Severe COVID-19 Pneumonia is Associated with Increased Plasma Immunoglobulin G Agonist Autoantibodies Targeting the 5-Hydroxytryptamine 2A Receptor.

Abstract

To test whether plasma autoantibodies targeting the 5-hydroxytryptamine 2A receptor increase in COVID-19 infection; and to characterize the pharmacologic specificity, and signaling pathway activation occurring downstream of receptor binding in mouse neuroblastoma N2A cells and cell toxicity of the autoantibodies. Plasma obtained from nineteen, older COVID-19 patients having mild or severe infection was subjected to protein-A affinity chromatography to obtain immunoglobulin G fraction. One-fortieth dilution of the protein-A eluate was tested for binding to a linear synthetic peptide QN.18 corresponding to the second extracellular loop of the human 5-hydroxytryptamine 2A receptor. Mouse neuroblastoma N2A cells were incubated with COVID-19 IgG autoantibodies in the presence or absence of selective inhibitors of G-protein coupled receptors, signaling pathway antagonists, or a novel decoy receptor peptide. 5-hydroxytryptamine 2A receptor autoantibody binding occurred in 17 of 19 (89%) patients with acute COVID-19 infection and increased level was significantly correlated with increased severity of COVID-19 infection. The agonist autoantibodies mediated acute neurite retraction in mouse neuroblastoma cells by a mechanism involving Gq11/PLC/IP3R/Ca2+ activation and RhoA/Rho kinase pathway signaling occurring downstream of receptor binding which had pharmacologic specificity consistent with binding to the 5-HT2A receptor.
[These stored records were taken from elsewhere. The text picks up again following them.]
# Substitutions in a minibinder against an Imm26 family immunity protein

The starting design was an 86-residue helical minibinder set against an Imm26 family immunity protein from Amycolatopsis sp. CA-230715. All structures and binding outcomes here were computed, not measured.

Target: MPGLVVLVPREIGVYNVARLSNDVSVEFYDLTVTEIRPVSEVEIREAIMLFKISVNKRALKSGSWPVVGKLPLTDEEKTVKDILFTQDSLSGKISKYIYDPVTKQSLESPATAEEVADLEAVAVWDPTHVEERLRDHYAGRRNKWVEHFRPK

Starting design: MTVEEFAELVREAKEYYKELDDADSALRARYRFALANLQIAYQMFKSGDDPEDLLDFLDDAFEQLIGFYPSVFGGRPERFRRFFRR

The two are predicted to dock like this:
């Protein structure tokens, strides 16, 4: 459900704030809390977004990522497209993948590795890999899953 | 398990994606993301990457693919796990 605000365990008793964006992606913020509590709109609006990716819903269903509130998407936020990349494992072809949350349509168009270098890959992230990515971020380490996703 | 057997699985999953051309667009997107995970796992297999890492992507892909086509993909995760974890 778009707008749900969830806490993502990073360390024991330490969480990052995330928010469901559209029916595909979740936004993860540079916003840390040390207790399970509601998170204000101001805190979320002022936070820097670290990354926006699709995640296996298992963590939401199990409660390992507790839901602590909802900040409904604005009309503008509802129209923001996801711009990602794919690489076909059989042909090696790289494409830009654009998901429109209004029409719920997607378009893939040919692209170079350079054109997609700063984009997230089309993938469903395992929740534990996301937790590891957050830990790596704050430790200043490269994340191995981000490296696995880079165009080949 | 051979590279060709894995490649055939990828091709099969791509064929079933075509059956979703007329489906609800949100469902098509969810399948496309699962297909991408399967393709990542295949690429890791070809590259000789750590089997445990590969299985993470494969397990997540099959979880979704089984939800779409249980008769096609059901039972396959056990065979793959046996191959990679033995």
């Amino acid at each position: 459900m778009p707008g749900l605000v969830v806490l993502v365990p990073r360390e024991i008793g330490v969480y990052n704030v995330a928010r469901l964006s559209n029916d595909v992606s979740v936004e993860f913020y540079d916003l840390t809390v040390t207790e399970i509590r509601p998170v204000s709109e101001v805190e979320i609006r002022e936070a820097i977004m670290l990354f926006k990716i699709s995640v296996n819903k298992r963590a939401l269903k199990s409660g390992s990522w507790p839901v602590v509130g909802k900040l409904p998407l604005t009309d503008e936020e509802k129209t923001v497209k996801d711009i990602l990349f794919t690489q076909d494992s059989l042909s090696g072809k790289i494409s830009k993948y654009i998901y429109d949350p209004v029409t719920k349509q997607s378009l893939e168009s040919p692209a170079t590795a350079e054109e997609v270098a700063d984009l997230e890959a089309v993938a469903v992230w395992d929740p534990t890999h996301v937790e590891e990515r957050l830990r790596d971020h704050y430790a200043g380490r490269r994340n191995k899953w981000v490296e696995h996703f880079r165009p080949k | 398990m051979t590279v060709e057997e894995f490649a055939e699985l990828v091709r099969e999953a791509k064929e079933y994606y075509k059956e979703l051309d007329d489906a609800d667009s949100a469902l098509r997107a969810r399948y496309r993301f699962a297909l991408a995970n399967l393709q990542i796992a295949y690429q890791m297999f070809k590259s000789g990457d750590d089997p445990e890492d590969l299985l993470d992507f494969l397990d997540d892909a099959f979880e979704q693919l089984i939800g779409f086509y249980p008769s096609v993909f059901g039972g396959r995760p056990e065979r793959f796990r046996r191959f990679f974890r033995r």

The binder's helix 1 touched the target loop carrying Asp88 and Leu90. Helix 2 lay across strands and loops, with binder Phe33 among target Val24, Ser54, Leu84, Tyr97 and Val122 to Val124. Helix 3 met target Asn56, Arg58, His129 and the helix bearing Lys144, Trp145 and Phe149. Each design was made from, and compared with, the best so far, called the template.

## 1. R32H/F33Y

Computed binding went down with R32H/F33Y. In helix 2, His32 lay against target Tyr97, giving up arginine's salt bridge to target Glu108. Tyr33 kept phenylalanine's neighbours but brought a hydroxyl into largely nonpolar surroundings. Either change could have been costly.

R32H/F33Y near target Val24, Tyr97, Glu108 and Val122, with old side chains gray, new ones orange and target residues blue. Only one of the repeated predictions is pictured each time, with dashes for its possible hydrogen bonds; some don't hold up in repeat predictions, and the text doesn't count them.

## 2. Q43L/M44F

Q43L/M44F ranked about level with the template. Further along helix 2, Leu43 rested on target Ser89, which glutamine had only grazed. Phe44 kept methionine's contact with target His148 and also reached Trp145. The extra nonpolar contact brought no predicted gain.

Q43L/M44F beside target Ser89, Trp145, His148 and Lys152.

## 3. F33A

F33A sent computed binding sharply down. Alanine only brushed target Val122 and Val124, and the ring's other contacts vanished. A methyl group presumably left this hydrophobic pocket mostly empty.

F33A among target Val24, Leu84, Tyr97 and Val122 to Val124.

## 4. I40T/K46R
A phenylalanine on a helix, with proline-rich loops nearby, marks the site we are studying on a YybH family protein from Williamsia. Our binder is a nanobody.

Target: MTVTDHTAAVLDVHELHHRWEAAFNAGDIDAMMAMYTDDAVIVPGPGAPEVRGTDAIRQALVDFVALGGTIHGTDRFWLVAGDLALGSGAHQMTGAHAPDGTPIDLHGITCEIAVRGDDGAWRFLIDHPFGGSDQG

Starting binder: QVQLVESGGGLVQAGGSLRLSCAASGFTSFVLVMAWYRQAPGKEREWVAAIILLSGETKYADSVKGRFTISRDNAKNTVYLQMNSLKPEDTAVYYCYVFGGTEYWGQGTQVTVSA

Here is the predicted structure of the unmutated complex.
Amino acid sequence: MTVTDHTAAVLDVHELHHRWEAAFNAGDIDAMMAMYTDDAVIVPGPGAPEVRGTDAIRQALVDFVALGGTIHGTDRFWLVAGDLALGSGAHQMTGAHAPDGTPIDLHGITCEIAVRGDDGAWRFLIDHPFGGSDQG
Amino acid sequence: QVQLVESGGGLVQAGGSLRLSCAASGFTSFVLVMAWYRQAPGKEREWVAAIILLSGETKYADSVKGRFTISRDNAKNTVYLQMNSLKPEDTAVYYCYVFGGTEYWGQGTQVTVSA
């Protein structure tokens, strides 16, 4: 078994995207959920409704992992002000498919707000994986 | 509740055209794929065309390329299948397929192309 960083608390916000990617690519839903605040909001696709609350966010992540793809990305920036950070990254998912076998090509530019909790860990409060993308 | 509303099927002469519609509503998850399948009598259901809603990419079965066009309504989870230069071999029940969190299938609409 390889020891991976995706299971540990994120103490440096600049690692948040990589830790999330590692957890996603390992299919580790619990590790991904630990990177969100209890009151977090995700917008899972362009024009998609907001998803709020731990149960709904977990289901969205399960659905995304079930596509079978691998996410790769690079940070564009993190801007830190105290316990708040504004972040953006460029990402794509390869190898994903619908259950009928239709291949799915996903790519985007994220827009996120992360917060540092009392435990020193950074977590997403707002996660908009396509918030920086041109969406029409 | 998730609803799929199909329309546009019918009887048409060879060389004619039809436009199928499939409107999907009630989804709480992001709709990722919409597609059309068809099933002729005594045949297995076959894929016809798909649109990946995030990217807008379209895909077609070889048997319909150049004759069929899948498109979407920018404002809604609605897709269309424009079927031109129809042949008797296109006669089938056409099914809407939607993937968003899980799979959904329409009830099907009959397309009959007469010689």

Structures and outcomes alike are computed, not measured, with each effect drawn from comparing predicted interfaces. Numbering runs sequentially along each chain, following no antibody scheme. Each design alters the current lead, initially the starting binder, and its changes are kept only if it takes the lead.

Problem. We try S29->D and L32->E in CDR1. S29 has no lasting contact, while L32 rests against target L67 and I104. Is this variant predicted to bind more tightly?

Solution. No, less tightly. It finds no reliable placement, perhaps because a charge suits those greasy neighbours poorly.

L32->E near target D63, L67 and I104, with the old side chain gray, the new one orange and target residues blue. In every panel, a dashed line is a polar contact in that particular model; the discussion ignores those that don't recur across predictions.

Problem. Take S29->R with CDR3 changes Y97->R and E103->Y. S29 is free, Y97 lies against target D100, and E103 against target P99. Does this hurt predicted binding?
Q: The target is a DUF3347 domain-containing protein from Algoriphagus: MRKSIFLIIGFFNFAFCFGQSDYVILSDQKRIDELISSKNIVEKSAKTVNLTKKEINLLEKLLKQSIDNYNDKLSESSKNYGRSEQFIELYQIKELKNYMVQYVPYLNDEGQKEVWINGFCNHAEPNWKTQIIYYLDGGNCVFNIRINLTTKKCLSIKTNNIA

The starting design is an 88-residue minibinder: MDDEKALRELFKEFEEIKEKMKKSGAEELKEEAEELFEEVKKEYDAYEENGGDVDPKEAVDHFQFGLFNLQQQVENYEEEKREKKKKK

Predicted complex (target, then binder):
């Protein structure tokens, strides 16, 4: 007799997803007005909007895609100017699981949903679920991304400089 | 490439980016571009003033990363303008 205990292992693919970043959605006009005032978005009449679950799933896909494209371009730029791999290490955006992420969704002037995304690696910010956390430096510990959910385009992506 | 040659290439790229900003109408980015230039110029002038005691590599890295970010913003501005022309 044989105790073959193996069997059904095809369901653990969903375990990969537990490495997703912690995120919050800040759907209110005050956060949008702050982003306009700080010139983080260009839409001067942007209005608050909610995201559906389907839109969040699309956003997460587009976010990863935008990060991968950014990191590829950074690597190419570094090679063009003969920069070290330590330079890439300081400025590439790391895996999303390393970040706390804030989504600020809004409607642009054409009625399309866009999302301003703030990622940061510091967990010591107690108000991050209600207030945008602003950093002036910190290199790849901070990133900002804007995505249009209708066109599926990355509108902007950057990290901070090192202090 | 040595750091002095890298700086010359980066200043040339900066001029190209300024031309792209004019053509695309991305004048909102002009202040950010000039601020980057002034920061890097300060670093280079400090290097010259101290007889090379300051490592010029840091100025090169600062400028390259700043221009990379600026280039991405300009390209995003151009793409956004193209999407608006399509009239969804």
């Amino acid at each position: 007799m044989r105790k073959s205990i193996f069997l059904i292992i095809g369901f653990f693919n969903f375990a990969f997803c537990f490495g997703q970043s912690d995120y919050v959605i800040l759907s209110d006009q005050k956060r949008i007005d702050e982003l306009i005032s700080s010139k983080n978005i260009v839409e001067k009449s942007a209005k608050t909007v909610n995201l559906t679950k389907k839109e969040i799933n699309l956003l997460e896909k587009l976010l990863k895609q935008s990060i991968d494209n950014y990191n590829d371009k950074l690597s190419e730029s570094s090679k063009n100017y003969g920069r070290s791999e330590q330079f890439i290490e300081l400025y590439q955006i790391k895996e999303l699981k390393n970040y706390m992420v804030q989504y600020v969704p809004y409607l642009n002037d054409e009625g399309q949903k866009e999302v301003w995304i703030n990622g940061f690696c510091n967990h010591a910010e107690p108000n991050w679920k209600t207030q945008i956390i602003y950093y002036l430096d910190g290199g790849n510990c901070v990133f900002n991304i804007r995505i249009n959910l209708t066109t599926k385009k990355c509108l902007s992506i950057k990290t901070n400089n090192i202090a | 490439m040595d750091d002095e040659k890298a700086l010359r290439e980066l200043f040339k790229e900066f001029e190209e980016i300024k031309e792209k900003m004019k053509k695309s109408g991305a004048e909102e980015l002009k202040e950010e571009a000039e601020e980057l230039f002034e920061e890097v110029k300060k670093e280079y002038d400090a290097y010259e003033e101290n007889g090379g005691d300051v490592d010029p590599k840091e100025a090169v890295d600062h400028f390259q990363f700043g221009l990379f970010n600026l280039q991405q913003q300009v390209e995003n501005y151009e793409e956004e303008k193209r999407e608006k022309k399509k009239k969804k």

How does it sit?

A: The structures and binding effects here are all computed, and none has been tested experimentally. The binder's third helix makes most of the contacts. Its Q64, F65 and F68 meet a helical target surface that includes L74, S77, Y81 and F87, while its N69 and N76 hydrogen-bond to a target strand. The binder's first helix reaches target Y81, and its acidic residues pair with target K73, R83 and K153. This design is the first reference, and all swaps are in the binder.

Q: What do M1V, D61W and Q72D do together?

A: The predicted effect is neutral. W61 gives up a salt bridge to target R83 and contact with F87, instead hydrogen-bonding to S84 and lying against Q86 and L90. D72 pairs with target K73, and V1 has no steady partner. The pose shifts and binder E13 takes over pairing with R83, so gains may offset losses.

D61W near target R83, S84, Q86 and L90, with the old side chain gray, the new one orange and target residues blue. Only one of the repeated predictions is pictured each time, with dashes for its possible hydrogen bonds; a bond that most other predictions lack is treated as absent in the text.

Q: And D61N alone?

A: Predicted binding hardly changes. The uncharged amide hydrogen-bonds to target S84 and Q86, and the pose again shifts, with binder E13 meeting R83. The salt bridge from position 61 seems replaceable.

A novel synthetic peptide 5-HT2AR fragment, SN..8, dose-dependently blocked autoantibody-induced neurotoxicity. The COVID-19 autoantibodies displayed acute toxicity in bovine pulmonary artery endothelial cells (stress fiber formation, contraction) and modulated proliferation in a manner consistent with known 'biased agonism' on the 5-HT2A receptor. These data suggest that 5-HT2AR targeting autoantibodies are highly prevalent may contribute to pathophysiology in acute, severe COVID-19 infection.